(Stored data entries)
+++

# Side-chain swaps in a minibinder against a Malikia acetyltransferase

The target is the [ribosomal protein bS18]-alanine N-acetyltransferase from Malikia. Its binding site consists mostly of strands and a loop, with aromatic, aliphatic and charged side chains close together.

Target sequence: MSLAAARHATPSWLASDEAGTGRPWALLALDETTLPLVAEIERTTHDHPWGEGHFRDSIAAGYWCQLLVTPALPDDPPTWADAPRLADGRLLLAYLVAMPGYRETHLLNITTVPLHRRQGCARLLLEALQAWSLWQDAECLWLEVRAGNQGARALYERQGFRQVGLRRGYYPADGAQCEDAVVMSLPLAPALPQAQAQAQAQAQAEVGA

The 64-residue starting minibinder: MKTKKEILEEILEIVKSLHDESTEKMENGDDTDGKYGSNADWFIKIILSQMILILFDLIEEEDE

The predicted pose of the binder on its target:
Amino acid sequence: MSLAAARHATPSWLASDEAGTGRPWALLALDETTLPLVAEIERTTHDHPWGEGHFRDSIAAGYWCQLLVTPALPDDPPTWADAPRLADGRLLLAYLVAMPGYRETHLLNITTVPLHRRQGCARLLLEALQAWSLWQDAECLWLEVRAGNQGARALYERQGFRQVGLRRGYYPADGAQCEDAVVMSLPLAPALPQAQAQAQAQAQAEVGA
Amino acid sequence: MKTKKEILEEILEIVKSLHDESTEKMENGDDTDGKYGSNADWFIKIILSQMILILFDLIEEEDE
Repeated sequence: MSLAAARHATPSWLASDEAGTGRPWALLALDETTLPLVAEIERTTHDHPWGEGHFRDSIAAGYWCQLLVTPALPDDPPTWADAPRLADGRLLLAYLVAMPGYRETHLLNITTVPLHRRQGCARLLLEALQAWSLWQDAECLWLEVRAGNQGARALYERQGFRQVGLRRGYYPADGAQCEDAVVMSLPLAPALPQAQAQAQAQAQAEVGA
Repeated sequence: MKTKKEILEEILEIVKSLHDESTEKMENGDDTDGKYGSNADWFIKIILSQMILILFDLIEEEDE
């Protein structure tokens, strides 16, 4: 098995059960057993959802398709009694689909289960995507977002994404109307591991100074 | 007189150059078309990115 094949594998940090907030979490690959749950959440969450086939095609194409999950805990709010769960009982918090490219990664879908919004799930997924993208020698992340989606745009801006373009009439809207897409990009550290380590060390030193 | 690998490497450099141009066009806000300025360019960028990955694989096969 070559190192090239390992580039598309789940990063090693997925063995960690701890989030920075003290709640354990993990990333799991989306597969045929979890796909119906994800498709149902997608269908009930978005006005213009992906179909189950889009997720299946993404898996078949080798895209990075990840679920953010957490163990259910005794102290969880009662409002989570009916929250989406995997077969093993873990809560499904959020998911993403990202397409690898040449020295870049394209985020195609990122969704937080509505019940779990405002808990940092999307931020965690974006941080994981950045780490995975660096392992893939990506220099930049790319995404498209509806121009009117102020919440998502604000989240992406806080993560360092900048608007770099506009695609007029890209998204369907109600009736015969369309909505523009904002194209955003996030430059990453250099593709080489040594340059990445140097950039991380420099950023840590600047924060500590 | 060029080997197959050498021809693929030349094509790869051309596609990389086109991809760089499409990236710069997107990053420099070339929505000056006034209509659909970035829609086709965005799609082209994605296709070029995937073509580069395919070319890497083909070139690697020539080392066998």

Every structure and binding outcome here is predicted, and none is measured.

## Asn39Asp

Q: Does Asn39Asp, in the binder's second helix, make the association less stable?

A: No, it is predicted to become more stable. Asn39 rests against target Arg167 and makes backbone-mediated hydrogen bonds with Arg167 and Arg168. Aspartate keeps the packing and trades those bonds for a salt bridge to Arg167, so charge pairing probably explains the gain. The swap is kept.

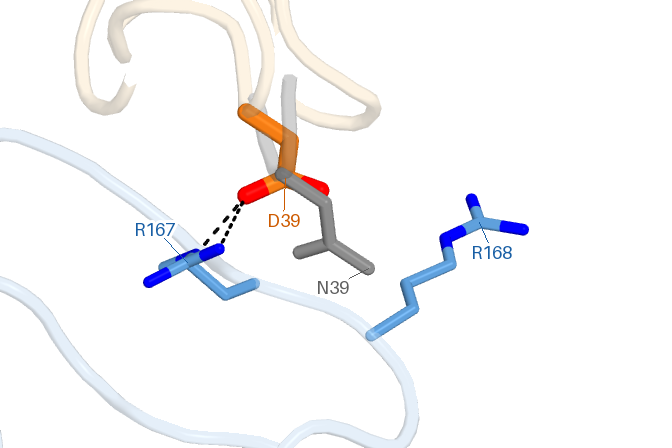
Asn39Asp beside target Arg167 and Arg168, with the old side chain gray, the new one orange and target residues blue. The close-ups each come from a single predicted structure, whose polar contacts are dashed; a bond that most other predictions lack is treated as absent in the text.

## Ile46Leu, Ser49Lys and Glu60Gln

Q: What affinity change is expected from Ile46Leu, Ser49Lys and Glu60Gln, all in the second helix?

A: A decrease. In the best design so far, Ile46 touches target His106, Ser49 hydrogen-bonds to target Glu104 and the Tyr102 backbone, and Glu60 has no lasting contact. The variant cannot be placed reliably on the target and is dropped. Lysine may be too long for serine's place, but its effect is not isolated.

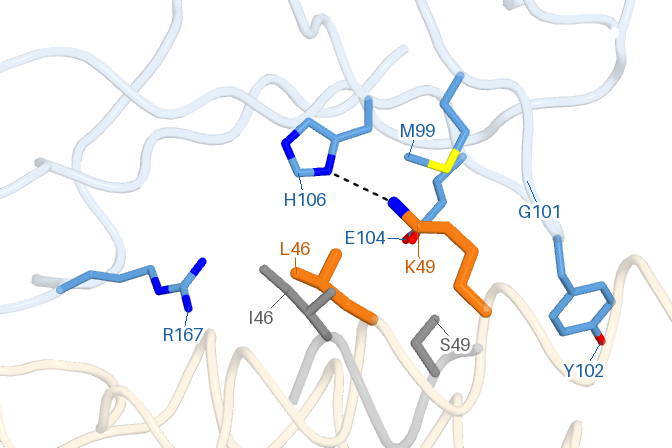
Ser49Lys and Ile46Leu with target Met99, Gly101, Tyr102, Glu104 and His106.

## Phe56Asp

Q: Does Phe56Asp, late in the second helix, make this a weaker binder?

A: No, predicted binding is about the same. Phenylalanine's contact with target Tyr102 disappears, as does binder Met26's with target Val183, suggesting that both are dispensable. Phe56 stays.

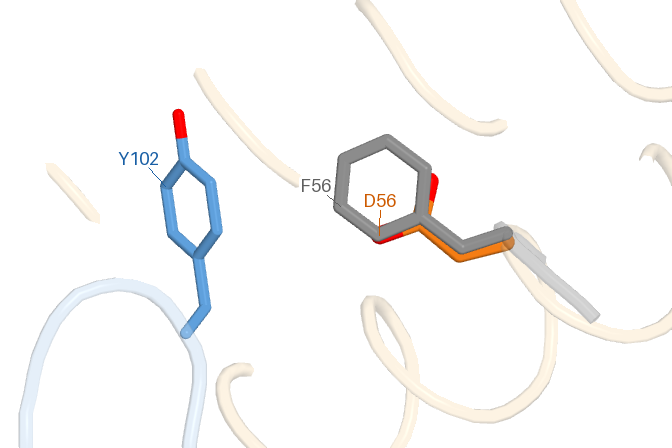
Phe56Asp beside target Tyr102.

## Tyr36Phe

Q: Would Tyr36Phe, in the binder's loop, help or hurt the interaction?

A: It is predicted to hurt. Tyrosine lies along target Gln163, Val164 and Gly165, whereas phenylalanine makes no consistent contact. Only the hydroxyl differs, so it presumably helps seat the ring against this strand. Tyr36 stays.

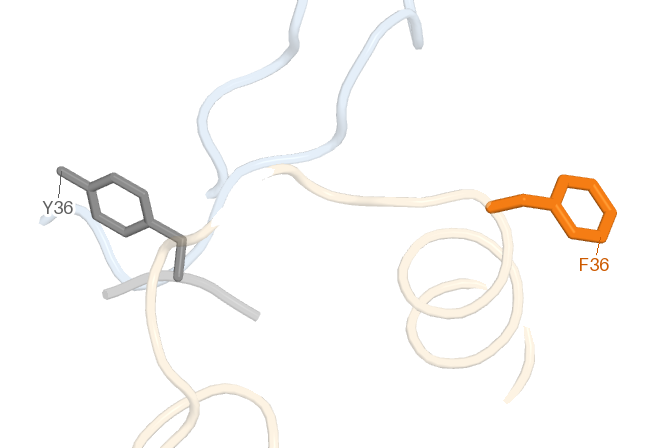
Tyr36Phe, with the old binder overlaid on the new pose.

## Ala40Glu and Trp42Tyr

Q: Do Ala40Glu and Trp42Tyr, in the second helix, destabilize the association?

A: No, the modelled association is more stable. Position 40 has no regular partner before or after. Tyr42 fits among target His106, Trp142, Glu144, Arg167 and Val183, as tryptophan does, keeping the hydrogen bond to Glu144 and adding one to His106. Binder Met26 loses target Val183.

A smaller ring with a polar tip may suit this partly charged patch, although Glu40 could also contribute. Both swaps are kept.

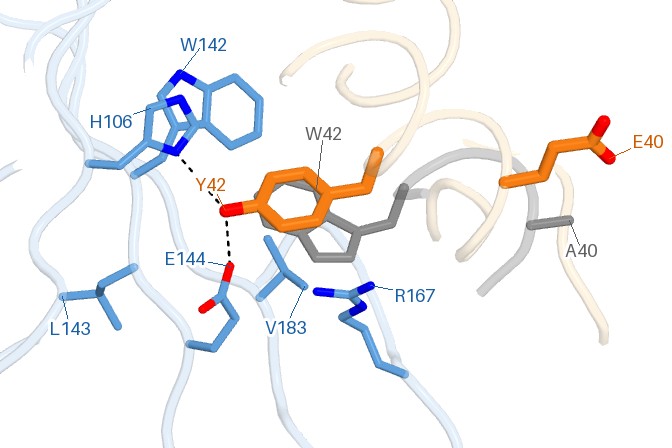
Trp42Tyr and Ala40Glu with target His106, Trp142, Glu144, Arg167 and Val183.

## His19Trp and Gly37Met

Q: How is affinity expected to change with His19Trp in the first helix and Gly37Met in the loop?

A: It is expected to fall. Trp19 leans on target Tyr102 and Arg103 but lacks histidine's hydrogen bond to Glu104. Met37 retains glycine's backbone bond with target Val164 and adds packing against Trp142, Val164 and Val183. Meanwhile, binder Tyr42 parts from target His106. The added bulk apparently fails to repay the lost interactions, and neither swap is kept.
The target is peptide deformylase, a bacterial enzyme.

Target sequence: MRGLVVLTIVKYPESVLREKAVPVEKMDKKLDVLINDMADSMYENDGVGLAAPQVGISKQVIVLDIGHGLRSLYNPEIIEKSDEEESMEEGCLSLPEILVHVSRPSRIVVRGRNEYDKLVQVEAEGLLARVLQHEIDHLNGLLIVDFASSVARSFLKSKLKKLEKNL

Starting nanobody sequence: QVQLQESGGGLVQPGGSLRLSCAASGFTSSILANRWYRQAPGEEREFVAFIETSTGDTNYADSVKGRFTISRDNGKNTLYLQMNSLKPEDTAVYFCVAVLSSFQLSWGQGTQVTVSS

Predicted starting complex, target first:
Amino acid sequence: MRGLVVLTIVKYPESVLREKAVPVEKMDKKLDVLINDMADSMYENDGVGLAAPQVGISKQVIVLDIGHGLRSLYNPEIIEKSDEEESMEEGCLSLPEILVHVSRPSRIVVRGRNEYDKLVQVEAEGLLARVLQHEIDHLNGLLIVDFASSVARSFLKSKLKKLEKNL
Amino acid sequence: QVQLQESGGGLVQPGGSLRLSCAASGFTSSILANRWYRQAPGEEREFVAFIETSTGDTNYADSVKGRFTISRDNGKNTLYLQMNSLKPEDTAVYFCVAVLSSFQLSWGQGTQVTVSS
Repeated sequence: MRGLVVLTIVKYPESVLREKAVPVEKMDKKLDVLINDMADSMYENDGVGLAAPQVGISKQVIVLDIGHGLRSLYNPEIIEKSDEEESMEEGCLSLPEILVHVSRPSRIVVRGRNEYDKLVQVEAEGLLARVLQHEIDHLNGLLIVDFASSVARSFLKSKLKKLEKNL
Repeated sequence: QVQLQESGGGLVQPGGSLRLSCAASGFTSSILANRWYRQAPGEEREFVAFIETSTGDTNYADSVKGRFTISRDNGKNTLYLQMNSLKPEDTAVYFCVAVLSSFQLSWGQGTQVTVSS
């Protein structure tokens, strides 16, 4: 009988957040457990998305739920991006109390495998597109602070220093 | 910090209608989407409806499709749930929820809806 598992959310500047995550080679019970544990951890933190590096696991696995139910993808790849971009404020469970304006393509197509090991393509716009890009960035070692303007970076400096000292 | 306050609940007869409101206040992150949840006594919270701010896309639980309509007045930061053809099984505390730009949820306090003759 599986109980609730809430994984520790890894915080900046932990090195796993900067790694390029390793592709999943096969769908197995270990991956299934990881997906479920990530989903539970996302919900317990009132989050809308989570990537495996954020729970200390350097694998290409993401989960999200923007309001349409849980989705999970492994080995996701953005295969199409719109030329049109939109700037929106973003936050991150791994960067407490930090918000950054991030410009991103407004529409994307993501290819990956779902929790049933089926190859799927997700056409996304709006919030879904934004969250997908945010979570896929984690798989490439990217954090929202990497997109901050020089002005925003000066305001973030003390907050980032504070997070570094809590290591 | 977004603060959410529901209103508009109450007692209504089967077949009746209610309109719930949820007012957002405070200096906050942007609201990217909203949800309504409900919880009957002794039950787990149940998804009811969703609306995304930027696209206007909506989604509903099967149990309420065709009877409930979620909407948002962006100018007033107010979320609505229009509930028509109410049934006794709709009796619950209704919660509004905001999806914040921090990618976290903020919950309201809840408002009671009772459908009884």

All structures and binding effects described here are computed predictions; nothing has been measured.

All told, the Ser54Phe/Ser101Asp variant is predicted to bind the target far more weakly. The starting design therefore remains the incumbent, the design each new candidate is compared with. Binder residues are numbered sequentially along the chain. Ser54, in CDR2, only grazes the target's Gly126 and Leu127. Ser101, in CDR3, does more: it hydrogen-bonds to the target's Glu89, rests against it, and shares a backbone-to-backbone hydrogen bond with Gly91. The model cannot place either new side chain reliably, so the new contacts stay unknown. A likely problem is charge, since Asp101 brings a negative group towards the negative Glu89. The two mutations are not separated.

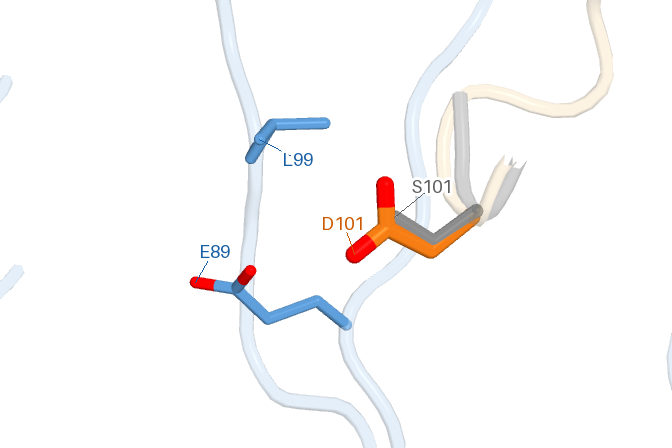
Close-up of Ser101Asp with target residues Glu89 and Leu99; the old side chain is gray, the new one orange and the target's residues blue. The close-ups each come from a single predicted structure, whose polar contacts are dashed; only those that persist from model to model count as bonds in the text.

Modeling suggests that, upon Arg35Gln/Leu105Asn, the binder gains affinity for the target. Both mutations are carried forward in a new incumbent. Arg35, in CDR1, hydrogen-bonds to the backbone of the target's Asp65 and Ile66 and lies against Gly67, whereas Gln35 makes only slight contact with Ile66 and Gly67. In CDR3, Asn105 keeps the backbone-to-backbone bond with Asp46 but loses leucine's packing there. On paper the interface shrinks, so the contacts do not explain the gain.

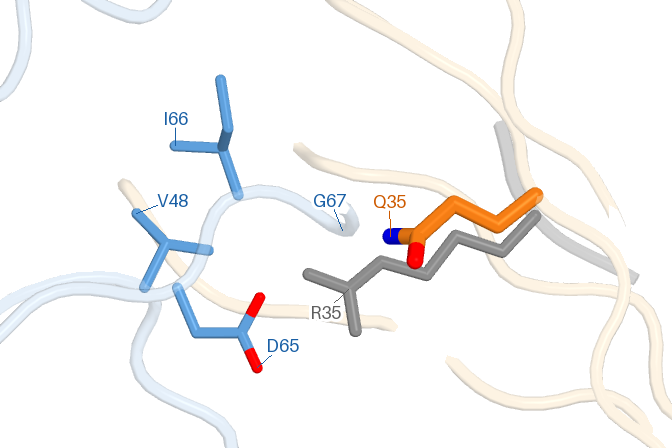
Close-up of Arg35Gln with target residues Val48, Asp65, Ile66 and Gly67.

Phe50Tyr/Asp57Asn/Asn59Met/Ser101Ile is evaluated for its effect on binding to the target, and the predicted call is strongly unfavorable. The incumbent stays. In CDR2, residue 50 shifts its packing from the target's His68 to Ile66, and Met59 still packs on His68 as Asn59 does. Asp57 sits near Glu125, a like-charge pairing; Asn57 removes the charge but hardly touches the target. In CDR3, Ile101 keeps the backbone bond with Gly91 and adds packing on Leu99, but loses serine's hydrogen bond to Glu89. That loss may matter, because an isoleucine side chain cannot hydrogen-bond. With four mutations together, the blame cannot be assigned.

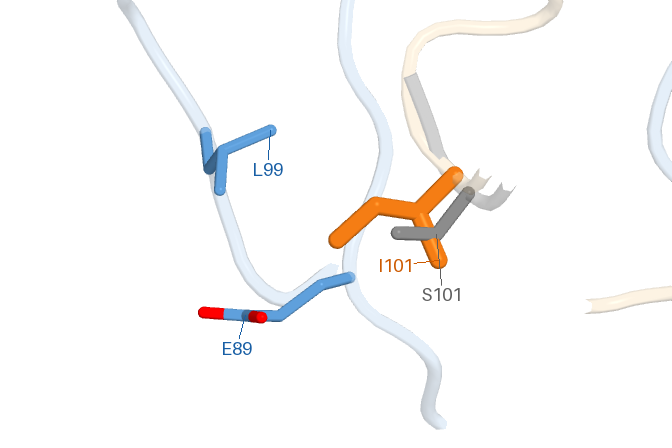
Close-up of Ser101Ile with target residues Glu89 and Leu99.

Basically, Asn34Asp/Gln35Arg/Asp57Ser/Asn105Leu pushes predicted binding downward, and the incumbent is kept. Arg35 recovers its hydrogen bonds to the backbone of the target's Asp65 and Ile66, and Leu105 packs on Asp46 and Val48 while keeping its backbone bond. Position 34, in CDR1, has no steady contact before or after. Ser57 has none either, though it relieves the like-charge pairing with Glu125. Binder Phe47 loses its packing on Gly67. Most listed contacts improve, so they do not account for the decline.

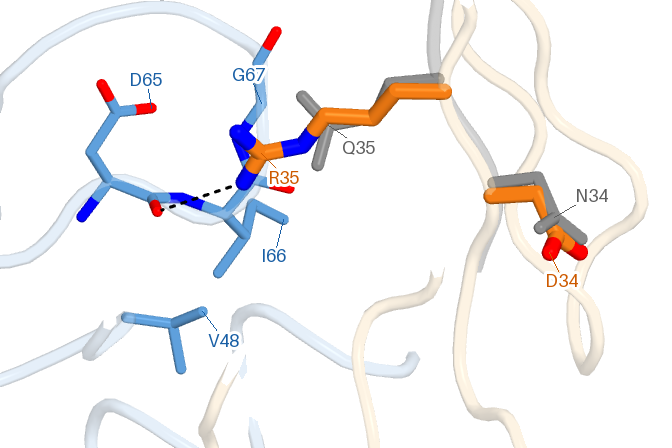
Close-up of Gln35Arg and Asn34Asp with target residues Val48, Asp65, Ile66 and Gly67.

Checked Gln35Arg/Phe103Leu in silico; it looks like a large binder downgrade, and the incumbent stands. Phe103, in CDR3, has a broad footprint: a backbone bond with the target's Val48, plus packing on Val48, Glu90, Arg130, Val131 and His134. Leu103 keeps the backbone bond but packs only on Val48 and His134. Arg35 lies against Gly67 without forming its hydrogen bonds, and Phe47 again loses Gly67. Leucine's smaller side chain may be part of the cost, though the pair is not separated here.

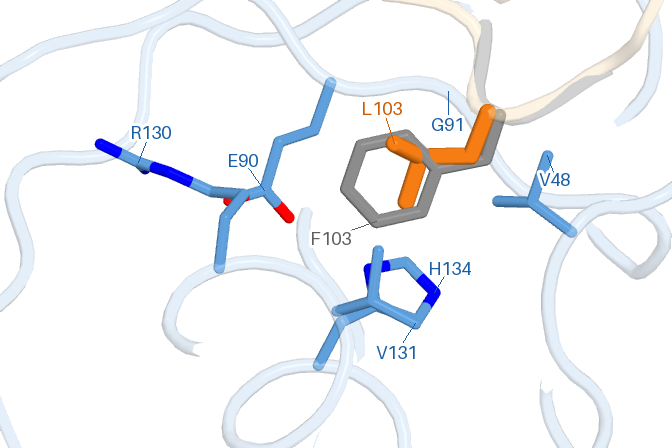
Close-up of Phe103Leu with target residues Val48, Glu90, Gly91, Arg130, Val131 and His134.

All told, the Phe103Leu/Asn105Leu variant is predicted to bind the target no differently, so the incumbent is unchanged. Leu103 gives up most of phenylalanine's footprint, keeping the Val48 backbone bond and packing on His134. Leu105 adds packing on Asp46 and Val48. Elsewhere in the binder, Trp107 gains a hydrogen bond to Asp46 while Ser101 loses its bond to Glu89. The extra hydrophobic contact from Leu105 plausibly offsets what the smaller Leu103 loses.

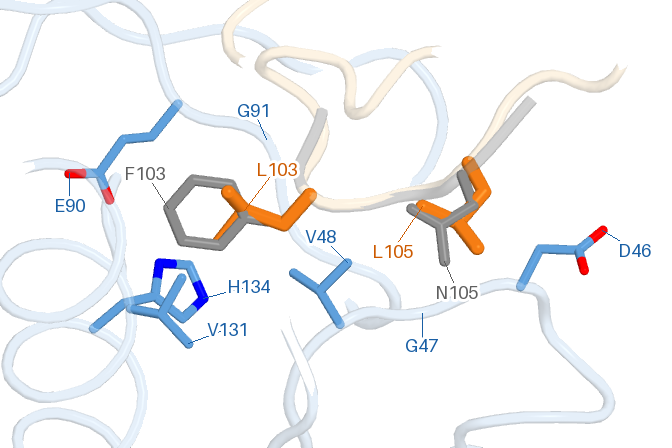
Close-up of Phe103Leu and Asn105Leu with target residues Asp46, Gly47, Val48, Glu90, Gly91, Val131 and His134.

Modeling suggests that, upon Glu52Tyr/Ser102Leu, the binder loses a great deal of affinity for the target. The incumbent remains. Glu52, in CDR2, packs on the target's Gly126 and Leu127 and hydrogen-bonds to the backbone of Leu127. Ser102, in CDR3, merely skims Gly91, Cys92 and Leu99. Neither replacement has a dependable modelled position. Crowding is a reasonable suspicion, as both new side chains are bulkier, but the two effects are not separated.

+++

To do: All lines of the records containing "swaps" should be shown.

Response:
# Side-chain swaps in a minibinder against a Malikia acetyltransferase
A smaller ring with a polar tip may suit this partly charged patch, although Glu40 could also contribute. Both swaps are kept.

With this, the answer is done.